Will Dagger revolutionize CI/CD?

So far, we avoided answering the question that is the click-bait title of our post (sorry 😬). And too be honest, it's probably still too early to give a definitive answer to this question (again, sorry 😬). But here's an overview of some of the things we like/don't like about Dagger:

Hell yes!

  • Dagger is fast. The caching feature allows you to iterate quickly and debug your pipelines in no time. And you can be confident that they work the same on your local machine and on a remote CI server.
  • We ❤ CUE. There's a lot to love about the language: it adds robustness to your configuration, giving you more confidence that your pipeline is configured correctly, while at the same time keeping it DRY. It allows you to create powerful abstractions which feel more elegant than existing JSON/YAML template-based solutions. In addition, there is now also a CUE language server, open-sourced by the Dagger team. Features such as autocomplete and jump-to-definition can be used in your IDE of choice, which further improve the developer experience of writing CI/CD pipelines.
  • Dagger is community-driven. A lot of CI vendors rely on the community to develop custom integrations for their platform. If Dagger succeeds in consolidating those efforts into a single ecosystem, a lot of development time can be put to more productive use.

Maybe not…

  • CUE is a relatively new and therefore not (yet) widely adopted language; there is certainly a learning curve to start using Dagger. For a lot of pipelines, it will be faster to write a Makefile that you can run both locally and remotely. Alternatively, you could use Earthfiles, which are still very readable (a mix between Make and Dockerfile syntax), and which also leverage the speed and caching capability of BuildKit. You just won't be able to create abstractions.
  • In your remote configuration, you typically run a single (or a few) action(s). These actions depend on other actions, but these are not specified in the remote configuration. This means that the visualization of your pipeline in the UI of your CI system gets kind of borked. You can "recover" this functionality by chopping up your pipeline in smaller pieces, but then you tie yourself again to a particular CI system. It is likely that Dagger will at some point come with their own CI offering that solves all of that and more.
  • You'll have to relinquish some of the features of your favorite CI platform. For example: with Azure DevOps, you can create the pipeline via a web UI. In this web UI, you start from a template, and you are presented with a list of auto-fetched parameters for configuring the template (e.g. name of a storage account, service principal, credential stores, …). With Dagger, you'll have to look up those values yourself.

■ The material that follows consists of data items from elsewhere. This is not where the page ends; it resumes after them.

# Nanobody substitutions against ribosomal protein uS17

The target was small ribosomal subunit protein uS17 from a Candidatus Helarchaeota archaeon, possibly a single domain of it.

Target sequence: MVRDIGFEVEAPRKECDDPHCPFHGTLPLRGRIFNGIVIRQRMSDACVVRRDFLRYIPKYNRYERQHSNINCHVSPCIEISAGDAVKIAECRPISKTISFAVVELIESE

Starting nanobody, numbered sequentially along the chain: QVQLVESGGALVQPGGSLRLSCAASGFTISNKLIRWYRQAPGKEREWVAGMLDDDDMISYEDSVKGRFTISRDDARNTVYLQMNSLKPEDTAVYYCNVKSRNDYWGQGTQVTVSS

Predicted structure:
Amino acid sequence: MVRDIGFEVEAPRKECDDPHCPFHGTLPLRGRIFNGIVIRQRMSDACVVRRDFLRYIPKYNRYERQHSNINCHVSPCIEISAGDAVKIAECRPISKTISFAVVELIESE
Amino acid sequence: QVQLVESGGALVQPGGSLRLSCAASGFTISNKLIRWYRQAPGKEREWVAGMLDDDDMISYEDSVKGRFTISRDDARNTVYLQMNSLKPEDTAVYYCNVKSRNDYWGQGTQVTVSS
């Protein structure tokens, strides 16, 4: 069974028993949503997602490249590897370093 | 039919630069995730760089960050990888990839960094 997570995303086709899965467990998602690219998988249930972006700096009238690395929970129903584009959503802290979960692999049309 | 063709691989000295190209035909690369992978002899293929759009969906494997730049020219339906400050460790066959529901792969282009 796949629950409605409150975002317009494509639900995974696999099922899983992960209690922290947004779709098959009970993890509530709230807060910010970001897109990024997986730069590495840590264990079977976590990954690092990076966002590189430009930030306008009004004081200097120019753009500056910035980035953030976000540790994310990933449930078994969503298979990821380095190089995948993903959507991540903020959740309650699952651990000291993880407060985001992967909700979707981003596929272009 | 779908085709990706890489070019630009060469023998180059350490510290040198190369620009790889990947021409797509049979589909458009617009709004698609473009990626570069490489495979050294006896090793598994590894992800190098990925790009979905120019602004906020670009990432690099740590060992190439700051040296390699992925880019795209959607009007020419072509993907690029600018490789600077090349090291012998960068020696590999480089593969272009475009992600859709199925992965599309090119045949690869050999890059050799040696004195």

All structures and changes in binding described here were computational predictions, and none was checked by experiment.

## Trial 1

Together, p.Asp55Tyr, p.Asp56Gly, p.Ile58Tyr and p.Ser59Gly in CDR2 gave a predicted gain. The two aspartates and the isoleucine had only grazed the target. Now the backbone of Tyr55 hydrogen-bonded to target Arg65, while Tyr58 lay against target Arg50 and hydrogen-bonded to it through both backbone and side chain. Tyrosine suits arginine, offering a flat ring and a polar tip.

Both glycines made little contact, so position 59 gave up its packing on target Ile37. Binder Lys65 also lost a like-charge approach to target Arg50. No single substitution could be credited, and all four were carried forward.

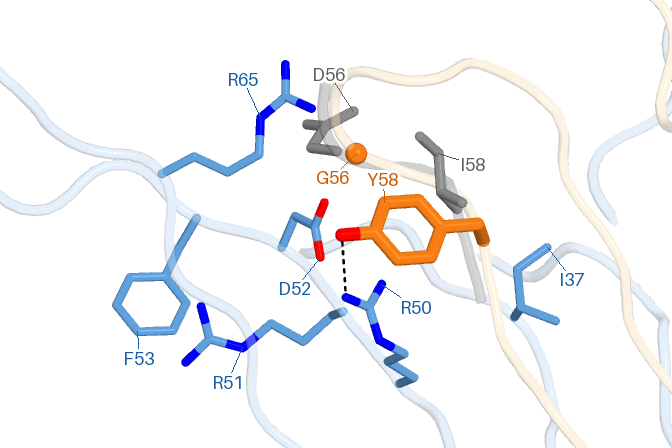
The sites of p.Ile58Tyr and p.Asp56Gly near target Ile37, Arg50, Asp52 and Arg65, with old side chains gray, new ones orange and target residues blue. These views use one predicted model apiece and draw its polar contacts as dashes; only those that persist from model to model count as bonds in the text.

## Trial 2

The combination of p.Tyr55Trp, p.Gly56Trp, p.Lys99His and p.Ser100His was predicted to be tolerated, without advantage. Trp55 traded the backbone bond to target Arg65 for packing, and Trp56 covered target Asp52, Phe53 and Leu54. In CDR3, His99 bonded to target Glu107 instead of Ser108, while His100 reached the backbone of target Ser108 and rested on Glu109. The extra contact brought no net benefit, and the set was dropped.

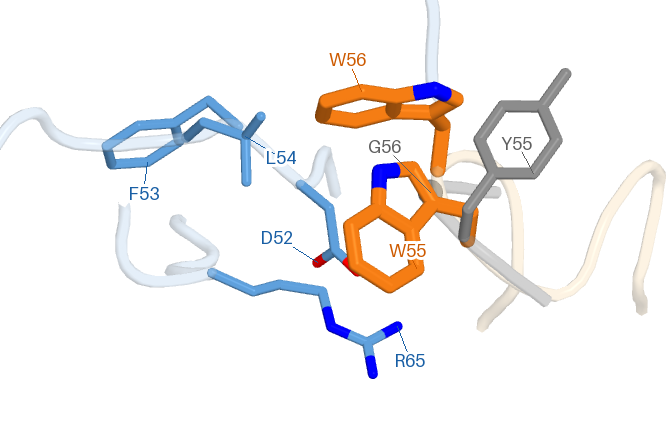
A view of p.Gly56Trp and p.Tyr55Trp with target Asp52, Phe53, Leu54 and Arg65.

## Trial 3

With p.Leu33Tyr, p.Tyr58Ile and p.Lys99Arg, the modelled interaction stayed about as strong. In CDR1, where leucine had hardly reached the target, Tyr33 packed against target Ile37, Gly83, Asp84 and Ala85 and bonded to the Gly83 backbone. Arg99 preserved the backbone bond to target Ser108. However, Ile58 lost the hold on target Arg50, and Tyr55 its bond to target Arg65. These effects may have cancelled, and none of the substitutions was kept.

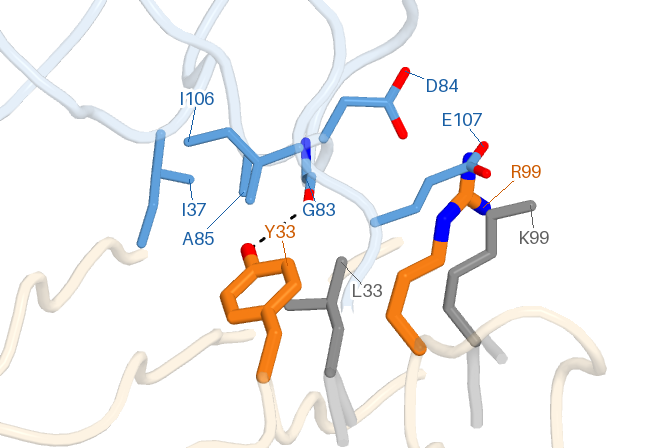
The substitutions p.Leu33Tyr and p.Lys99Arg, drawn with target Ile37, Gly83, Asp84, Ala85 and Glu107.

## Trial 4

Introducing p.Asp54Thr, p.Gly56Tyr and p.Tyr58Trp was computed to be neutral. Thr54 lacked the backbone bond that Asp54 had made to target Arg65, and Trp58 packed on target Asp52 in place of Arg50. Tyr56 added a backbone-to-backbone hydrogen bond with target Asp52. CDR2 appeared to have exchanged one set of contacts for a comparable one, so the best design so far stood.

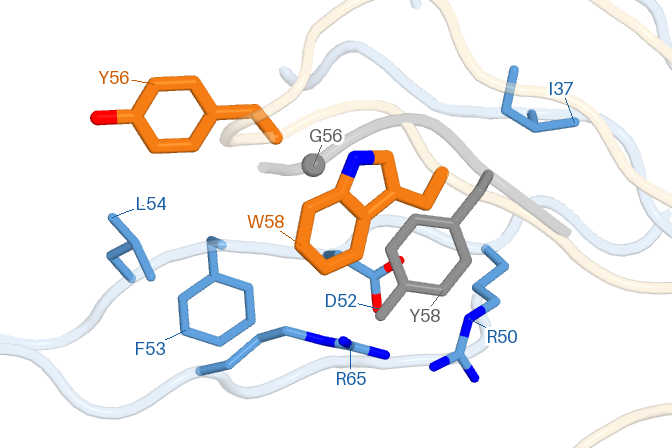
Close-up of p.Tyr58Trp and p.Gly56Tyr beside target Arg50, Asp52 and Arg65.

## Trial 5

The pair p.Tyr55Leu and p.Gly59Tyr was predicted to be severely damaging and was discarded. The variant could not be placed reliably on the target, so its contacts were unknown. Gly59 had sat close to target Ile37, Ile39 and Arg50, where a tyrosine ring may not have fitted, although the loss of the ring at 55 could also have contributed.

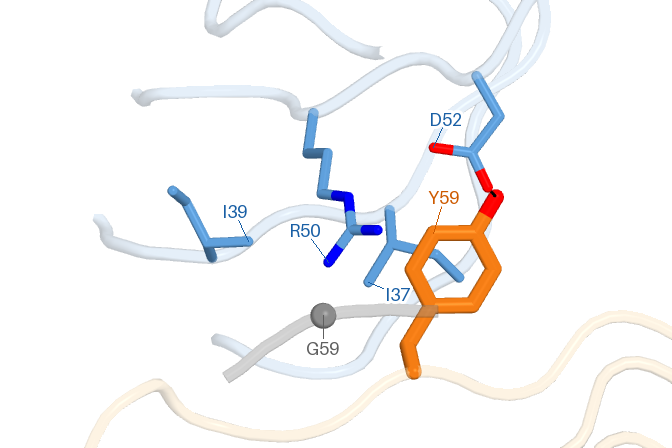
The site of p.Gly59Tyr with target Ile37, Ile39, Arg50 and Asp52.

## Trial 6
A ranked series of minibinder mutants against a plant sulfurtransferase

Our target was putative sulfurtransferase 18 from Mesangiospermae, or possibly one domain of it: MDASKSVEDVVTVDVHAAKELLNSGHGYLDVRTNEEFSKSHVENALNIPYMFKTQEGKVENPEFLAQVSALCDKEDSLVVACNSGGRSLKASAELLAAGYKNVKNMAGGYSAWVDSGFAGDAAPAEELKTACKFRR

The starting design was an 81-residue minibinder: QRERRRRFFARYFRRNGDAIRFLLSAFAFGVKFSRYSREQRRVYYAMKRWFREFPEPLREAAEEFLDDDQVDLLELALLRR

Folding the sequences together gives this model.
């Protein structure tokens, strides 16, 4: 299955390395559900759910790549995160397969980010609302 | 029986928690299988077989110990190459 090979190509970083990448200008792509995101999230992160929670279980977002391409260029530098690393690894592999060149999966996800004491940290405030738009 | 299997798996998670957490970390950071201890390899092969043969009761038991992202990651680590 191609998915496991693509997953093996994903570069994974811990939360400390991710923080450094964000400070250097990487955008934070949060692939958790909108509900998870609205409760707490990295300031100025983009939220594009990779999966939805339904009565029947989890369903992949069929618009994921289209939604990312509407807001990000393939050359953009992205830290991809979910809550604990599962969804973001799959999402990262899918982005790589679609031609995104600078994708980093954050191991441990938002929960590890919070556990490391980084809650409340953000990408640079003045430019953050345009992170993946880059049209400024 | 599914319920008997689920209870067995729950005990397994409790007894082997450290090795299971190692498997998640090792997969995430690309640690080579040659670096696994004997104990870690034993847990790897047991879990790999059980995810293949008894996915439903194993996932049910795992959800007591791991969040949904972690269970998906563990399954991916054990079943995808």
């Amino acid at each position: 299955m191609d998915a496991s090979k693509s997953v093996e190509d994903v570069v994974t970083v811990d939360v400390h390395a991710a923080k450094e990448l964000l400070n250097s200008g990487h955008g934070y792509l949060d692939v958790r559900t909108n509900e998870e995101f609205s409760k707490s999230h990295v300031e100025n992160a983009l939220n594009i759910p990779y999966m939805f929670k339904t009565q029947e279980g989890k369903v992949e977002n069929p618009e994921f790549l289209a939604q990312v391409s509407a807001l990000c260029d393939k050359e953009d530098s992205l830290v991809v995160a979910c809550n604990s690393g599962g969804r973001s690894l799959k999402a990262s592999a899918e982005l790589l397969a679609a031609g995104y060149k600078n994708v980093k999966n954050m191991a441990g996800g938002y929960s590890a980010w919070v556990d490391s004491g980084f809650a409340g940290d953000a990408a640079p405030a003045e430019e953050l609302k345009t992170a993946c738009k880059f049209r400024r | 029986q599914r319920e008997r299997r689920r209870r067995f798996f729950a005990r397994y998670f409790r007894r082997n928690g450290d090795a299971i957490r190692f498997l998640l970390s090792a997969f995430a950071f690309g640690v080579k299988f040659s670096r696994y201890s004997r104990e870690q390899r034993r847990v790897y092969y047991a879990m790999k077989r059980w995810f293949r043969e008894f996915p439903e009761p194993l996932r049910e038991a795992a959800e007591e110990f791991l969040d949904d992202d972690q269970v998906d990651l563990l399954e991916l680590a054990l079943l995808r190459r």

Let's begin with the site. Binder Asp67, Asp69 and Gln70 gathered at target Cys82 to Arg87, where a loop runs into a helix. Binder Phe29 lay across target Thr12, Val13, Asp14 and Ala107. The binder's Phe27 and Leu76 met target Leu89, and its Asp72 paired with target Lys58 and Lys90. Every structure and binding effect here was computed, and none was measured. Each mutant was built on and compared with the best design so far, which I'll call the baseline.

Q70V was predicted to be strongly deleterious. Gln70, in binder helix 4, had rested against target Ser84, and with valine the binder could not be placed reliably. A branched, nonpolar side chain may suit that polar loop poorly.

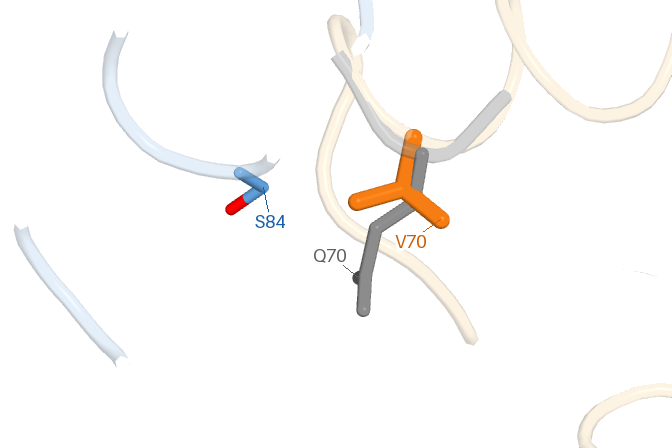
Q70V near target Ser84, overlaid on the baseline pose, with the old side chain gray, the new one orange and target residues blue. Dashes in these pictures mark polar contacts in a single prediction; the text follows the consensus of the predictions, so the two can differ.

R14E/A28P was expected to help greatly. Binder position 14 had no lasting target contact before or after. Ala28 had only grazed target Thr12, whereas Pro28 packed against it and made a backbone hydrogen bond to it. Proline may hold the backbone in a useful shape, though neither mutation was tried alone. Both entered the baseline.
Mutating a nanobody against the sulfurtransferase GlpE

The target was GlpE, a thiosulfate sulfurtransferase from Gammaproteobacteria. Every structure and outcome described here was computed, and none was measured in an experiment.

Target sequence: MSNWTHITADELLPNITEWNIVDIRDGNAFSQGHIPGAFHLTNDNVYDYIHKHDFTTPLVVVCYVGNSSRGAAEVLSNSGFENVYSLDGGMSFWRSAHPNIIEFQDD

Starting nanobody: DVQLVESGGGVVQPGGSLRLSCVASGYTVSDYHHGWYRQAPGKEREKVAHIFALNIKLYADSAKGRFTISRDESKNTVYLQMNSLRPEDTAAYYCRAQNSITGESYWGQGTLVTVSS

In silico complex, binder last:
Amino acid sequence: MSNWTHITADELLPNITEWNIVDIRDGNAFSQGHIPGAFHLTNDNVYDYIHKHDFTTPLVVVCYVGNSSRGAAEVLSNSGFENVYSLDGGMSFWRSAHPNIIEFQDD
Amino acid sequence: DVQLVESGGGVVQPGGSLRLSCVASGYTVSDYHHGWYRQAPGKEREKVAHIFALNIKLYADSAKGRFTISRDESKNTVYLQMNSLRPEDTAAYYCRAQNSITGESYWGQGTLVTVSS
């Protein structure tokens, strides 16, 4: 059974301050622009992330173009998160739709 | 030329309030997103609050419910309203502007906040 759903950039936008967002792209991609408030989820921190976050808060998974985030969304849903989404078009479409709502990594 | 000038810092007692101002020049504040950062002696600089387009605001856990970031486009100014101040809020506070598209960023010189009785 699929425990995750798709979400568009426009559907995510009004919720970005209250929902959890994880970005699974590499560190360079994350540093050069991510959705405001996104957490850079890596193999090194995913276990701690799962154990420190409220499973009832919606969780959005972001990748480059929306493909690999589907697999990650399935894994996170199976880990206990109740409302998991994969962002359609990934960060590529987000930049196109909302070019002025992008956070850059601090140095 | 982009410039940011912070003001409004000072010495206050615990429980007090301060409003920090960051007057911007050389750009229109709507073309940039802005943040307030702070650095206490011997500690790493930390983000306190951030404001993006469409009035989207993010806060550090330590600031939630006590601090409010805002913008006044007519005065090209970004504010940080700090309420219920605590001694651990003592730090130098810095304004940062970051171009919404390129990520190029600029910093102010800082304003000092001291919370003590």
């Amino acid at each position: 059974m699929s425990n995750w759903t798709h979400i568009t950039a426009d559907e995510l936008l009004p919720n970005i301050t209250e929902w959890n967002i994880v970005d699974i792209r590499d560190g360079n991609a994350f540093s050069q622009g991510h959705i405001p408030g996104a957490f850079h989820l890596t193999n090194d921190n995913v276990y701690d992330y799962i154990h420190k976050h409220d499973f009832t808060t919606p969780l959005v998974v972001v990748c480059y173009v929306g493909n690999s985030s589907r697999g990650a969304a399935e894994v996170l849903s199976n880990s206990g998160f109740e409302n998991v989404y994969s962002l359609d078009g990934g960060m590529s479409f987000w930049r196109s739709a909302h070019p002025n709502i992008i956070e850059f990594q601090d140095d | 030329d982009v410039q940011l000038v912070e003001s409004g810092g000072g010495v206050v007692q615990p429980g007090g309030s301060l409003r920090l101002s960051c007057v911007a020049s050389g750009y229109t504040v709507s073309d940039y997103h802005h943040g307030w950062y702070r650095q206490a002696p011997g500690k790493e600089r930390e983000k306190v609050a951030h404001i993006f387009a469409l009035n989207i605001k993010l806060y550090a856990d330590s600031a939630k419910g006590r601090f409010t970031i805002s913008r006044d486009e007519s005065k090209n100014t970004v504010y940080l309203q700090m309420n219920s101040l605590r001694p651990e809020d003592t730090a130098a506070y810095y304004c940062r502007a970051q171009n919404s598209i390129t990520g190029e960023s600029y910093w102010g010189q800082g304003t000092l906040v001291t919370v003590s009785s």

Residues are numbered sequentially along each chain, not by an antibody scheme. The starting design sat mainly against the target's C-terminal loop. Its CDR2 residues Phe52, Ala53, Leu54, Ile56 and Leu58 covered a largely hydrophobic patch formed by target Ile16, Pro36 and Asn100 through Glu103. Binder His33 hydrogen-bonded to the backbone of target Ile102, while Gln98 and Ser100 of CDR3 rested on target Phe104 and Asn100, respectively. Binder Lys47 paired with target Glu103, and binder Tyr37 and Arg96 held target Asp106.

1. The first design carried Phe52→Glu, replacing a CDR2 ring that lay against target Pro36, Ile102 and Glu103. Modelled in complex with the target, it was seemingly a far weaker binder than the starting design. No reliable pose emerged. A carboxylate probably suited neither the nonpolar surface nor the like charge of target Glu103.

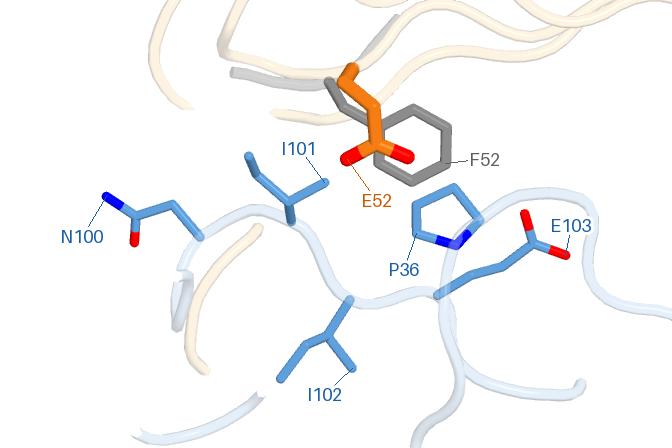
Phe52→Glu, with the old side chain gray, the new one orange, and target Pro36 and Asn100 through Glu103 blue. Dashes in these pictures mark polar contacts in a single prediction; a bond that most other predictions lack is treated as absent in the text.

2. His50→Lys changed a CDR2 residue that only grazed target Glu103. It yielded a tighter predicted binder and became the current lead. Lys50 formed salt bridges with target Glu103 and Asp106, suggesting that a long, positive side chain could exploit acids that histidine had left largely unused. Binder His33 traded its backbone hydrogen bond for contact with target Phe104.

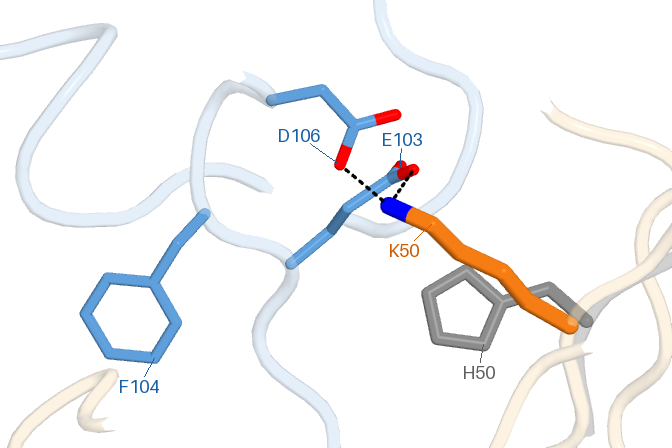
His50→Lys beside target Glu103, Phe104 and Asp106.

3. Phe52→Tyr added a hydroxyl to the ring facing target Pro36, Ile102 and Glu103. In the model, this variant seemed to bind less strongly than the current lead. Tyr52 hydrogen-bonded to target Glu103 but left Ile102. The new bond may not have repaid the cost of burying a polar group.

Feel free to let us know if you think we missed some important arguments, either pro or contra. In the third part of this series, we'll dive a bite deeper into the Dagger pipeline spec and write a custom Dagger definition for a command-line-interface (CLI) tool.

By Hannes De Smet and Jan Vanbuel

*If you want to learn more about LLB you can check out a post by Tonis Tiigi.

**If you think this looks a lot like Go code, you’re not mistaken. The creator of CUE, Marcel Van Lohuizen, was for years a member of the Go team at Google.